WHAT IS NEEDED:
When you reach the line in the data below that contains "L100P/S101R with target", please start repeating lines exactly, and stop after the line that contains "Q: With binder", repeating nothing else.

(Data records)
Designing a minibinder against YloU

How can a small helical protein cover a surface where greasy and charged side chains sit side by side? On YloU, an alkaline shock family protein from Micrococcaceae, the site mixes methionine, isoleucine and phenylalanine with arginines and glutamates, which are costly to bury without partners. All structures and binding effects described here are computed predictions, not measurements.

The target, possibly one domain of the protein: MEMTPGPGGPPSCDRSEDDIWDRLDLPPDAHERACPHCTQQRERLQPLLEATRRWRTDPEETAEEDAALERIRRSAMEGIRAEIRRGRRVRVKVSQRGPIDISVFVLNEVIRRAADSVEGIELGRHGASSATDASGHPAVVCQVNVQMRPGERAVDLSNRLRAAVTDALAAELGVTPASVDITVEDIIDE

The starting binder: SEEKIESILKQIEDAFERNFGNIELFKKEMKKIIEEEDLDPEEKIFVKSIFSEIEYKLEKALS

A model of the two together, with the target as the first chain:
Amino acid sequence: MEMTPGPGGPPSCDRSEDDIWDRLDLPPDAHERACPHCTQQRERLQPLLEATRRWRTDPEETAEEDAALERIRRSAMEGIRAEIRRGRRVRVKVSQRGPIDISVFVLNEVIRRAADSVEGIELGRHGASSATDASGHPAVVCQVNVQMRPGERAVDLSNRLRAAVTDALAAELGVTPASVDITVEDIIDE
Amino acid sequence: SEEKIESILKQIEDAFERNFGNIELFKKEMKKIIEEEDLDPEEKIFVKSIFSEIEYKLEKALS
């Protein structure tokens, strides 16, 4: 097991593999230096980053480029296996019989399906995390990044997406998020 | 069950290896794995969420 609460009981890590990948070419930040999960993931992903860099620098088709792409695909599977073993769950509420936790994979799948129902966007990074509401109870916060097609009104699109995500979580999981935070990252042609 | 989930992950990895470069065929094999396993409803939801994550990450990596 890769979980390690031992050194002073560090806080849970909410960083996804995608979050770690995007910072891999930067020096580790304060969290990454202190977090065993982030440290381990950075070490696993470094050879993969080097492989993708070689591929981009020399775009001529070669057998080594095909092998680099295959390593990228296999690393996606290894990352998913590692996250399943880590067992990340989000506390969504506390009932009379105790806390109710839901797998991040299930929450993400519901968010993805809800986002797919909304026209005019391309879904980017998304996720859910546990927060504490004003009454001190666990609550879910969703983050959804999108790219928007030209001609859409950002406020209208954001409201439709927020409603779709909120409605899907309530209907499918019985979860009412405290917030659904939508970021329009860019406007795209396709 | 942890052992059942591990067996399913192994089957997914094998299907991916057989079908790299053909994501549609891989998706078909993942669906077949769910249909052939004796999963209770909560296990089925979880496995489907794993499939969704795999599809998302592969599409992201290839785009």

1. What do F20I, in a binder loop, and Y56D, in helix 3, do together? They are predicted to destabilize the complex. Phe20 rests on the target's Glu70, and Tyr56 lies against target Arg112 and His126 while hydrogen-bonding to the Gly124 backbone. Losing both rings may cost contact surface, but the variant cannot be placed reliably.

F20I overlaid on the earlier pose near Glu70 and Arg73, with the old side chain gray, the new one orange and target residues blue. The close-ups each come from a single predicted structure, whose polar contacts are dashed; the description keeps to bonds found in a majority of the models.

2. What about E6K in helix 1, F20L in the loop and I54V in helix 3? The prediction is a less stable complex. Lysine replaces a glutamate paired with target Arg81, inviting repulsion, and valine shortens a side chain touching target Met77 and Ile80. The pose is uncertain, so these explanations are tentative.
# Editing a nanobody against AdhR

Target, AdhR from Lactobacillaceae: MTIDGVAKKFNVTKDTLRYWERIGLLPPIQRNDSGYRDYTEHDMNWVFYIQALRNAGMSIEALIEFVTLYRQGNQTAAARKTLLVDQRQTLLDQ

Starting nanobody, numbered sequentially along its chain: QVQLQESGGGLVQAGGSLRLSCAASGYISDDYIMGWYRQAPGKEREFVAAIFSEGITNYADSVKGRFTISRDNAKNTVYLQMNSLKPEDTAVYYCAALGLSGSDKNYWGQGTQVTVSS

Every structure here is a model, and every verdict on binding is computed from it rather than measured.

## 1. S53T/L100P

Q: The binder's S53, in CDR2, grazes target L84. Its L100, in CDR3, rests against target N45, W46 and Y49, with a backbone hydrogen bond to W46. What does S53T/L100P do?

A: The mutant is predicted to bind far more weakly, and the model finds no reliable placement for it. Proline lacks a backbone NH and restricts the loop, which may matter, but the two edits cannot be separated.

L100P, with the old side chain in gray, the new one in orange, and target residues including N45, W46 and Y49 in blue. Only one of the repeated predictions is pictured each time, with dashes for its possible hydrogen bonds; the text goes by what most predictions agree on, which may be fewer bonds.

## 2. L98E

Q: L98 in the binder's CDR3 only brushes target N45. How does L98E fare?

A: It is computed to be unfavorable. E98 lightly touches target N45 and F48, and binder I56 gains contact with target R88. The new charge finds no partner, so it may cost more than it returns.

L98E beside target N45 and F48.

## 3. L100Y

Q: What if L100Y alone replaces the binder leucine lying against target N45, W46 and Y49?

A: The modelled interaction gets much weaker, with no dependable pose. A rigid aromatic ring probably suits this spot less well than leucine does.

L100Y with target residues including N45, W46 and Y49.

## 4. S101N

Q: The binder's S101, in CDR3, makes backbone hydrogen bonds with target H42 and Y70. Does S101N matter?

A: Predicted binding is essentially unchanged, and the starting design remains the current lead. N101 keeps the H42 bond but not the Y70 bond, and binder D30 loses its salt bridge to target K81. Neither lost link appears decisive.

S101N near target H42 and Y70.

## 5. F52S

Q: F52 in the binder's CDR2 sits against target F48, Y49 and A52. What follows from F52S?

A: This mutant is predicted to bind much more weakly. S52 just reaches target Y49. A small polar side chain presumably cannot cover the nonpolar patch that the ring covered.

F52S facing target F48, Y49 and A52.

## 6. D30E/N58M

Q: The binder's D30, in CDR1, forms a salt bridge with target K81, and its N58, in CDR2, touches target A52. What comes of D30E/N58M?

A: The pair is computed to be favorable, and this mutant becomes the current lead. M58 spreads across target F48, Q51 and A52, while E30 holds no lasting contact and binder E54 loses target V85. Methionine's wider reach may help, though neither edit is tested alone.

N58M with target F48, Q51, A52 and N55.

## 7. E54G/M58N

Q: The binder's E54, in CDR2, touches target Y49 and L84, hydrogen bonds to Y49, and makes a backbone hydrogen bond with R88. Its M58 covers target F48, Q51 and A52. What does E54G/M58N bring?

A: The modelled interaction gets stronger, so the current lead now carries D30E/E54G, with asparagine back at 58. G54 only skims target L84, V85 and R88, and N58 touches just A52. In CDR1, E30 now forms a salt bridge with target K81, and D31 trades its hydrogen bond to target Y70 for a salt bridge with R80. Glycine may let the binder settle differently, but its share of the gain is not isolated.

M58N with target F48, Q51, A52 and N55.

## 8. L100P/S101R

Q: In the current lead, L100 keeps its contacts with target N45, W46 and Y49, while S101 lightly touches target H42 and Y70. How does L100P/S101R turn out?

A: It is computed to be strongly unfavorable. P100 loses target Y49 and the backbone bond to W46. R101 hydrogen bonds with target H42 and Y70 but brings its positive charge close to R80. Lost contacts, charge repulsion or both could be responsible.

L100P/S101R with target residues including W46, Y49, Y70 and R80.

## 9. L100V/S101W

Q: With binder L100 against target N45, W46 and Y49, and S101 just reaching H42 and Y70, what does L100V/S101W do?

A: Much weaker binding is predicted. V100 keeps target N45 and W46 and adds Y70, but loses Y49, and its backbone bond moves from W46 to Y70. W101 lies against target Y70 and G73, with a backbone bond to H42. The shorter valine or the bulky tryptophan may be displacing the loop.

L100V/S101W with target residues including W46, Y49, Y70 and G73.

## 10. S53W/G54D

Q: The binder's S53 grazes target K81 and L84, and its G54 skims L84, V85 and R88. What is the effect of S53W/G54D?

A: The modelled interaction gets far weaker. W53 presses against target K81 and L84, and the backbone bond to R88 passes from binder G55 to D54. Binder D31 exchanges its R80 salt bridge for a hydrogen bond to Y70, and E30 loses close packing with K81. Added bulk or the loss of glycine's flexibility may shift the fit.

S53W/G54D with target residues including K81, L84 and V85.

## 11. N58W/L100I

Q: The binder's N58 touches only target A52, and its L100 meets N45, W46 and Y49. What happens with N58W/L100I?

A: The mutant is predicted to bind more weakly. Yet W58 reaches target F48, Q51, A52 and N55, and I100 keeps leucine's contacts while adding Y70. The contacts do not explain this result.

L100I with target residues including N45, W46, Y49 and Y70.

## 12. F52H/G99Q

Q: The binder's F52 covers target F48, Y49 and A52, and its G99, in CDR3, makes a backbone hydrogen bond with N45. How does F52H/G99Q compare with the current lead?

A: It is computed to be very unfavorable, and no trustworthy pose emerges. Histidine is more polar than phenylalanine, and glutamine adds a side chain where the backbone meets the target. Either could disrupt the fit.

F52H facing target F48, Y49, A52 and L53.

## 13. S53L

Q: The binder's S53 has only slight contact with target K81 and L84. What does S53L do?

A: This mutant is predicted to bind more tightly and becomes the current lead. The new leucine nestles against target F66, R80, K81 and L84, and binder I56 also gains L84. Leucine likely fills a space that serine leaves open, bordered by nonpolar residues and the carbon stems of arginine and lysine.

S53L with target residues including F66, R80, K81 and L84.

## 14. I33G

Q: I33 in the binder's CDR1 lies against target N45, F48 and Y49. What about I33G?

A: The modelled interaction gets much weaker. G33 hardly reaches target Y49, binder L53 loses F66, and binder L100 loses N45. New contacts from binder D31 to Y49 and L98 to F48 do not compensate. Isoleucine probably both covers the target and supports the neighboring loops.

SOLUTION FOR THIS PROBLEM:
L100P/S101R with target residues including W46, Y49, Y70 and R80.

## 9. L100V/S101W

Q: With binder L100 against target N45, W46 and Y49, and S101 just reaching H42 and Y70, what does L100V/S101W do?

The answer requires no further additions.